* [DATASET RECORDS]:
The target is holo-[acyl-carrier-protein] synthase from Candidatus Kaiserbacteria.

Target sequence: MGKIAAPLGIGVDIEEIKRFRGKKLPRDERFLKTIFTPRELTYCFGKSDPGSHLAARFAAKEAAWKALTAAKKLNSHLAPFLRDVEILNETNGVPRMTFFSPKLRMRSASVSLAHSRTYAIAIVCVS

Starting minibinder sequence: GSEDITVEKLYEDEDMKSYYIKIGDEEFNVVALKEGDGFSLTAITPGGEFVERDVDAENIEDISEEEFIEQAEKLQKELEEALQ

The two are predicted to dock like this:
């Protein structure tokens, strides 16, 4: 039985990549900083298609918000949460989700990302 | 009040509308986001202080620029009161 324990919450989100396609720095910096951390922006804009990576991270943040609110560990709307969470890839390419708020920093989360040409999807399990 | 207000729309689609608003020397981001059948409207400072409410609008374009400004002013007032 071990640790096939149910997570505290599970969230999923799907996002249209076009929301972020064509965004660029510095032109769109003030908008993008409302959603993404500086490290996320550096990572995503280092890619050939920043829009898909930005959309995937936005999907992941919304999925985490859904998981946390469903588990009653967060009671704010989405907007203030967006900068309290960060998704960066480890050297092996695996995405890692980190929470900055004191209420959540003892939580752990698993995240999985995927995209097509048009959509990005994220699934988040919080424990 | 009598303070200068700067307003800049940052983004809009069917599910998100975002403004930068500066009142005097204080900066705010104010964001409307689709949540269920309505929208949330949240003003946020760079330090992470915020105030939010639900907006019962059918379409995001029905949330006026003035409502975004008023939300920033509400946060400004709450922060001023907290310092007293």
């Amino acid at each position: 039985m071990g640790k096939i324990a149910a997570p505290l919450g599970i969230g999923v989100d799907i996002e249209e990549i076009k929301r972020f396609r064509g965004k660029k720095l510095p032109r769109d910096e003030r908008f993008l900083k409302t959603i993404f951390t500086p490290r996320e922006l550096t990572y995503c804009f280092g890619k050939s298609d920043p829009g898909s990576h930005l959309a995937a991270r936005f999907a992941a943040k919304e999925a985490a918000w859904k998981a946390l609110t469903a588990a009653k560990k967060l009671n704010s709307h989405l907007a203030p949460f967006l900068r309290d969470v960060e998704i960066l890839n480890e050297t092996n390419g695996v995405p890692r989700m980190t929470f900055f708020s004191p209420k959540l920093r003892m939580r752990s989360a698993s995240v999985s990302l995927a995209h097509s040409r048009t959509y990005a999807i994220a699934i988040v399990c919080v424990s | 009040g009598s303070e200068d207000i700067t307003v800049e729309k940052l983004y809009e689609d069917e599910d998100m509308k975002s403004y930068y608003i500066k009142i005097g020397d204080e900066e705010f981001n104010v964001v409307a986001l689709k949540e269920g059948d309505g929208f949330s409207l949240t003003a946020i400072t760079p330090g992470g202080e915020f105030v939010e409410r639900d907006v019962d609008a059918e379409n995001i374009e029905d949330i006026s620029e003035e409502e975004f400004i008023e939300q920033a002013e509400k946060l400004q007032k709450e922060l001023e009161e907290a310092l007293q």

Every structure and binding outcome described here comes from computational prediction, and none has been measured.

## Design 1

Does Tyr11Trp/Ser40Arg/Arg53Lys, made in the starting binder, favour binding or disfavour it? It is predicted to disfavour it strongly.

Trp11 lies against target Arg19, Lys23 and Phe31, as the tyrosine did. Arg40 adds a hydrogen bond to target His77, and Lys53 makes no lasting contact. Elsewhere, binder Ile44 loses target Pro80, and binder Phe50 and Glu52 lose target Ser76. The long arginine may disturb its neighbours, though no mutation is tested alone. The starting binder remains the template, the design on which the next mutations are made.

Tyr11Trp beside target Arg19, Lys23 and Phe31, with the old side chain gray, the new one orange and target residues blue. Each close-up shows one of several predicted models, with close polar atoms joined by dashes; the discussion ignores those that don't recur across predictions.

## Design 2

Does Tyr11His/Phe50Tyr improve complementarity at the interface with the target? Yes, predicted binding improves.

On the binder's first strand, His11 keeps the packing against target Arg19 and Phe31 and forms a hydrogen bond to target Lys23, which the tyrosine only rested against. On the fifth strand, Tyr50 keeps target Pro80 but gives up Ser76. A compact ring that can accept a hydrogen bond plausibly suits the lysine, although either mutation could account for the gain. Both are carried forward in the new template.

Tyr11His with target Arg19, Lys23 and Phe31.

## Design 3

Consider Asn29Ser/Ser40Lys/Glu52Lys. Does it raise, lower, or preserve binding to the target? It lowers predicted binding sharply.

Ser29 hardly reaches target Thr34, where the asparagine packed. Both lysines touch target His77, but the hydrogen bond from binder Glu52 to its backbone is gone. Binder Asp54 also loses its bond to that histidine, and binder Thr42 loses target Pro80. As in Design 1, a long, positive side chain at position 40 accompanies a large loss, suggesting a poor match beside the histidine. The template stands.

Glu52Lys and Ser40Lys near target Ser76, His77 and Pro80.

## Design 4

* [WORK ORDER]: Take the records above and write each one out again exactly.

* [ANSWER TO THE EXERCISE]:
The target is holo-[acyl-carrier-protein] synthase from Candidatus Kaiserbacteria.

Target sequence: MGKIAAPLGIGVDIEEIKRFRGKKLPRDERFLKTIFTPRELTYCFGKSDPGSHLAARFAAKEAAWKALTAAKKLNSHLAPFLRDVEILNETNGVPRMTFFSPKLRMRSASVSLAHSRTYAIAIVCVS

Starting minibinder sequence: GSEDITVEKLYEDEDMKSYYIKIGDEEFNVVALKEGDGFSLTAITPGGEFVERDVDAENIEDISEEEFIEQAEKLQKELEEALQ

The two are predicted to dock like this:
């Protein structure tokens, strides 16, 4: 039985990549900083298609918000949460989700990302 | 009040509308986001202080620029009161 324990919450989100396609720095910096951390922006804009990576991270943040609110560990709307969470890839390419708020920093989360040409999807399990 | 207000729309689609608003020397981001059948409207400072409410609008374009400004002013007032 071990640790096939149910997570505290599970969230999923799907996002249209076009929301972020064509965004660029510095032109769109003030908008993008409302959603993404500086490290996320550096990572995503280092890619050939920043829009898909930005959309995937936005999907992941919304999925985490859904998981946390469903588990009653967060009671704010989405907007203030967006900068309290960060998704960066480890050297092996695996995405890692980190929470900055004191209420959540003892939580752990698993995240999985995927995209097509048009959509990005994220699934988040919080424990 | 009598303070200068700067307003800049940052983004809009069917599910998100975002403004930068500066009142005097204080900066705010104010964001409307689709949540269920309505929208949330949240003003946020760079330090992470915020105030939010639900907006019962059918379409995001029905949330006026003035409502975004008023939300920033509400946060400004709450922060001023907290310092007293």
């Amino acid at each position: 039985m071990g640790k096939i324990a149910a997570p505290l919450g599970i969230g999923v989100d799907i996002e249209e990549i076009k929301r972020f396609r064509g965004k660029k720095l510095p032109r769109d910096e003030r908008f993008l900083k409302t959603i993404f951390t500086p490290r996320e922006l550096t990572y995503c804009f280092g890619k050939s298609d920043p829009g898909s990576h930005l959309a995937a991270r936005f999907a992941a943040k919304e999925a985490a918000w859904k998981a946390l609110t469903a588990a009653k560990k967060l009671n704010s709307h989405l907007a203030p949460f967006l900068r309290d969470v960060e998704i960066l890839n480890e050297t092996n390419g695996v995405p890692r989700m980190t929470f900055f708020s004191p209420k959540l920093r003892m939580r752990s989360a698993s995240v999985s990302l995927a995209h097509s040409r048009t959509y990005a999807i994220a699934i988040v399990c919080v424990s | 009040g009598s303070e200068d207000i700067t307003v800049e729309k940052l983004y809009e689609d069917e599910d998100m509308k975002s403004y930068y608003i500066k009142i005097g020397d204080e900066e705010f981001n104010v964001v409307a986001l689709k949540e269920g059948d309505g929208f949330s409207l949240t003003a946020i400072t760079p330090g992470g202080e915020f105030v939010e409410r639900d907006v019962d609008a059918e379409n995001i374009e029905d949330i006026s620029e003035e409502e975004f400004i008023e939300q920033a002013e509400k946060l400004q007032k709450e922060l001023e009161e907290a310092l007293q």

Every structure and binding outcome described here comes from computational prediction, and none has been measured.

## Design 1

Does Tyr11Trp/Ser40Arg/Arg53Lys, made in the starting binder, favour binding or disfavour it? It is predicted to disfavour it strongly.

Trp11 lies against target Arg19, Lys23 and Phe31, as the tyrosine did. Arg40 adds a hydrogen bond to target His77, and Lys53 makes no lasting contact. Elsewhere, binder Ile44 loses target Pro80, and binder Phe50 and Glu52 lose target Ser76. The long arginine may disturb its neighbours, though no mutation is tested alone. The starting binder remains the template, the design on which the next mutations are made.

Tyr11Trp beside target Arg19, Lys23 and Phe31, with the old side chain gray, the new one orange and target residues blue. Each close-up shows one of several predicted models, with close polar atoms joined by dashes; the discussion ignores those that don't recur across predictions.

## Design 2

Does Tyr11His/Phe50Tyr improve complementarity at the interface with the target? Yes, predicted binding improves.

On the binder's first strand, His11 keeps the packing against target Arg19 and Phe31 and forms a hydrogen bond to target Lys23, which the tyrosine only rested against. On the fifth strand, Tyr50 keeps target Pro80 but gives up Ser76. A compact ring that can accept a hydrogen bond plausibly suits the lysine, although either mutation could account for the gain. Both are carried forward in the new template.

Tyr11His with target Arg19, Lys23 and Phe31.

## Design 3

Consider Asn29Ser/Ser40Lys/Glu52Lys. Does it raise, lower, or preserve binding to the target? It lowers predicted binding sharply.

Ser29 hardly reaches target Thr34, where the asparagine packed. Both lysines touch target His77, but the hydrogen bond from binder Glu52 to its backbone is gone. Binder Asp54 also loses its bond to that histidine, and binder Thr42 loses target Pro80. As in Design 1, a long, positive side chain at position 40 accompanies a large loss, suggesting a poor match beside the histidine. The template stands.

Glu52Lys and Ser40Lys near target Ser76, His77 and Pro80.

## Design 4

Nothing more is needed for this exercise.